(Saved entries)
-- Opening Marker --

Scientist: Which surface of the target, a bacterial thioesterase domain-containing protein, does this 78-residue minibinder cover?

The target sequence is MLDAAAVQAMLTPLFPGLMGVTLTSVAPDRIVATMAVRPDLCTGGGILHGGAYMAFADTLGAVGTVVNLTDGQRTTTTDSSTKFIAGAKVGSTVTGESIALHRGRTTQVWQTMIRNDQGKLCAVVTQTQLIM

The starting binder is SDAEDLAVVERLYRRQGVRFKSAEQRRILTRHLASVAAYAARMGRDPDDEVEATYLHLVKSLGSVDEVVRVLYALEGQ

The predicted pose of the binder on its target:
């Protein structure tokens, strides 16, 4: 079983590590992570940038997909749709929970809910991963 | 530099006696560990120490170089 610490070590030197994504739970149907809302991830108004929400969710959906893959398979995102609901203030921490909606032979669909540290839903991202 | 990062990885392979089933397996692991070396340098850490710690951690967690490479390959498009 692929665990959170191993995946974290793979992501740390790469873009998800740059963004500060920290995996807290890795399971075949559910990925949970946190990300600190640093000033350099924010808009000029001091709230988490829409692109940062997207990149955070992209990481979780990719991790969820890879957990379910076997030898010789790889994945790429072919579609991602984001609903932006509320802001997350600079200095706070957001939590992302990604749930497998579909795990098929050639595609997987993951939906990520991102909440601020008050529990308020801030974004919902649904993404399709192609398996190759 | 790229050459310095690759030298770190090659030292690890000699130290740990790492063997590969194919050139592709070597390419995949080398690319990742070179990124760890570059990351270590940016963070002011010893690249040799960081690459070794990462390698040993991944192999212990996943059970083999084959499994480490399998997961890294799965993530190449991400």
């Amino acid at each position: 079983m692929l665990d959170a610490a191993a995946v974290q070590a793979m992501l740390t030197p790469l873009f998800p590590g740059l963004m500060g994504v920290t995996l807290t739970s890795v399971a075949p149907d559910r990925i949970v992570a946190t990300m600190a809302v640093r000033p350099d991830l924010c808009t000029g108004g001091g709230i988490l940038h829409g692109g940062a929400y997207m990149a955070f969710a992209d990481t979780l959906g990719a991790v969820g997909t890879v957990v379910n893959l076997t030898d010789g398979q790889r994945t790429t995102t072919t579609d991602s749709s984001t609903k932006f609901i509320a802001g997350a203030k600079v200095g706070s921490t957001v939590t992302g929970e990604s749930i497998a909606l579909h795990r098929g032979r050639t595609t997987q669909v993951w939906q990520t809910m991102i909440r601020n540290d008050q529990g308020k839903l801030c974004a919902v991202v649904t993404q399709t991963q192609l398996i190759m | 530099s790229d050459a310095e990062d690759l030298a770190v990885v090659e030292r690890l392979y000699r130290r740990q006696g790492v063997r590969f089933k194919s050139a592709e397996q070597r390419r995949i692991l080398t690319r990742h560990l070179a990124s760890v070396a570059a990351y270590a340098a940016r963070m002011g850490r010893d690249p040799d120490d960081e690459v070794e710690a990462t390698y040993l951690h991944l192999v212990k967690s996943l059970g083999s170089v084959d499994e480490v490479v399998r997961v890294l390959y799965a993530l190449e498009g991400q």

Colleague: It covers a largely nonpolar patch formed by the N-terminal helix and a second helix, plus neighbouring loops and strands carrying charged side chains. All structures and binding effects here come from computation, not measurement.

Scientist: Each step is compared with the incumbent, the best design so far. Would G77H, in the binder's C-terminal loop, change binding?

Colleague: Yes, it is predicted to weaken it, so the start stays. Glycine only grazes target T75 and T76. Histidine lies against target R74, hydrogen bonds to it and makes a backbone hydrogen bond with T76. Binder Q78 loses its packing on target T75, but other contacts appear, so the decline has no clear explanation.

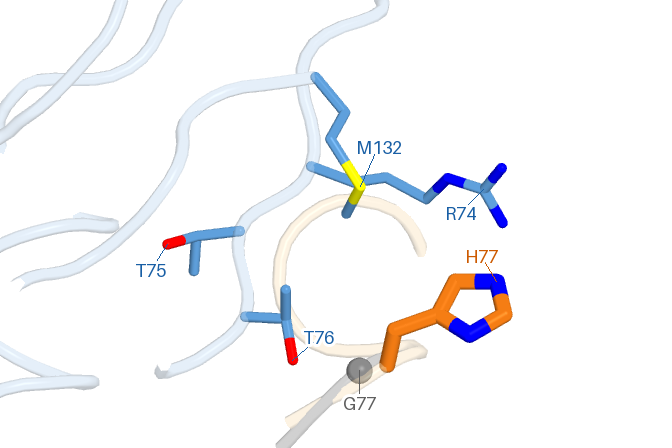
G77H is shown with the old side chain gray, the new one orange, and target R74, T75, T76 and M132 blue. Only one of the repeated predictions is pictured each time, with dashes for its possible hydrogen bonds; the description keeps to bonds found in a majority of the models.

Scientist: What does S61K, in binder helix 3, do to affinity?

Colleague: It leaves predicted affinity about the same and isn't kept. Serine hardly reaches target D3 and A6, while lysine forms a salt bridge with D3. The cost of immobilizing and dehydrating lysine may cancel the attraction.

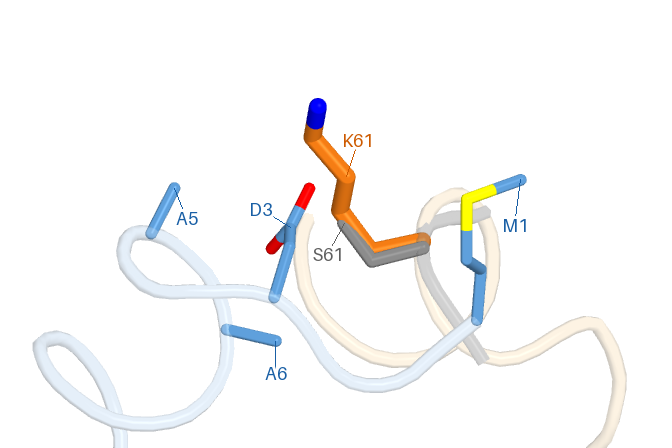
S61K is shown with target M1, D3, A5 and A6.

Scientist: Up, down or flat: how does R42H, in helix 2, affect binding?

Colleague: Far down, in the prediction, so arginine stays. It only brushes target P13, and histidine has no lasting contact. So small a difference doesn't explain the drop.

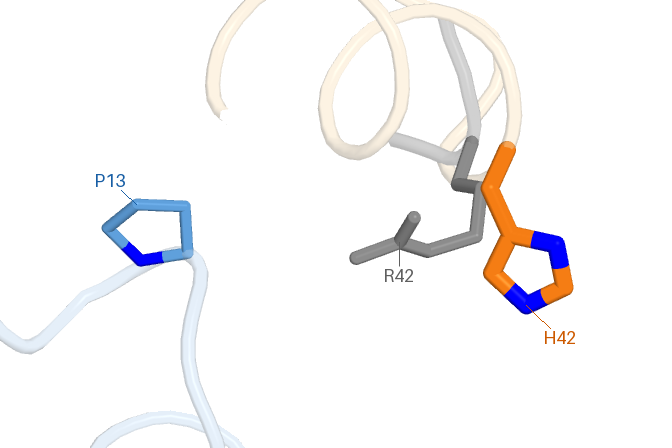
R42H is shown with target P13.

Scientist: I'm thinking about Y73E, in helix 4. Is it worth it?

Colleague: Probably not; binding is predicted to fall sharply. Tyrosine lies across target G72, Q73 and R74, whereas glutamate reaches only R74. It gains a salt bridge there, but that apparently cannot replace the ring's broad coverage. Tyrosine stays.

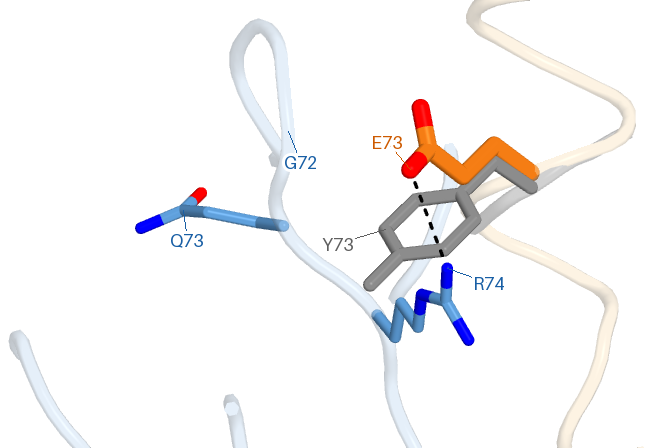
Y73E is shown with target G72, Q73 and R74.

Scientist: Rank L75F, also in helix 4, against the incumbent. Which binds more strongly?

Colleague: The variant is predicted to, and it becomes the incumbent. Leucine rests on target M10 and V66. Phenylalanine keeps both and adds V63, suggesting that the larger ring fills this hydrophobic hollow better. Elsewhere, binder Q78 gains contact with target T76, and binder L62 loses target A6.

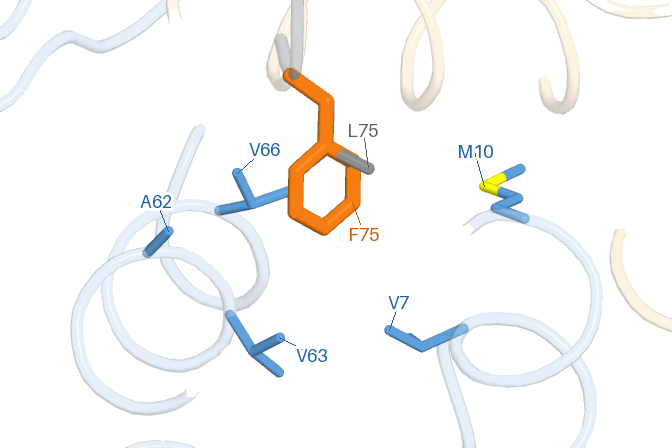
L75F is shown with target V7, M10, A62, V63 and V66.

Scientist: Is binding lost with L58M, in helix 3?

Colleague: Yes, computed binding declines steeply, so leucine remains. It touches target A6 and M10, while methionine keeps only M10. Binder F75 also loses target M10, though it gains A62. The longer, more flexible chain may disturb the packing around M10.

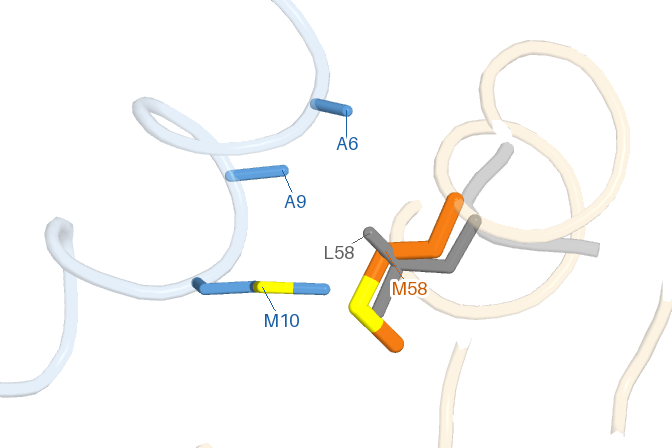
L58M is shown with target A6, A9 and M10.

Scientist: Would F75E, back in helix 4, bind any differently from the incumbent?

-- Closing Marker --

How many lines in the data contain the string "side"? Respond with the number only.

# Written reply
2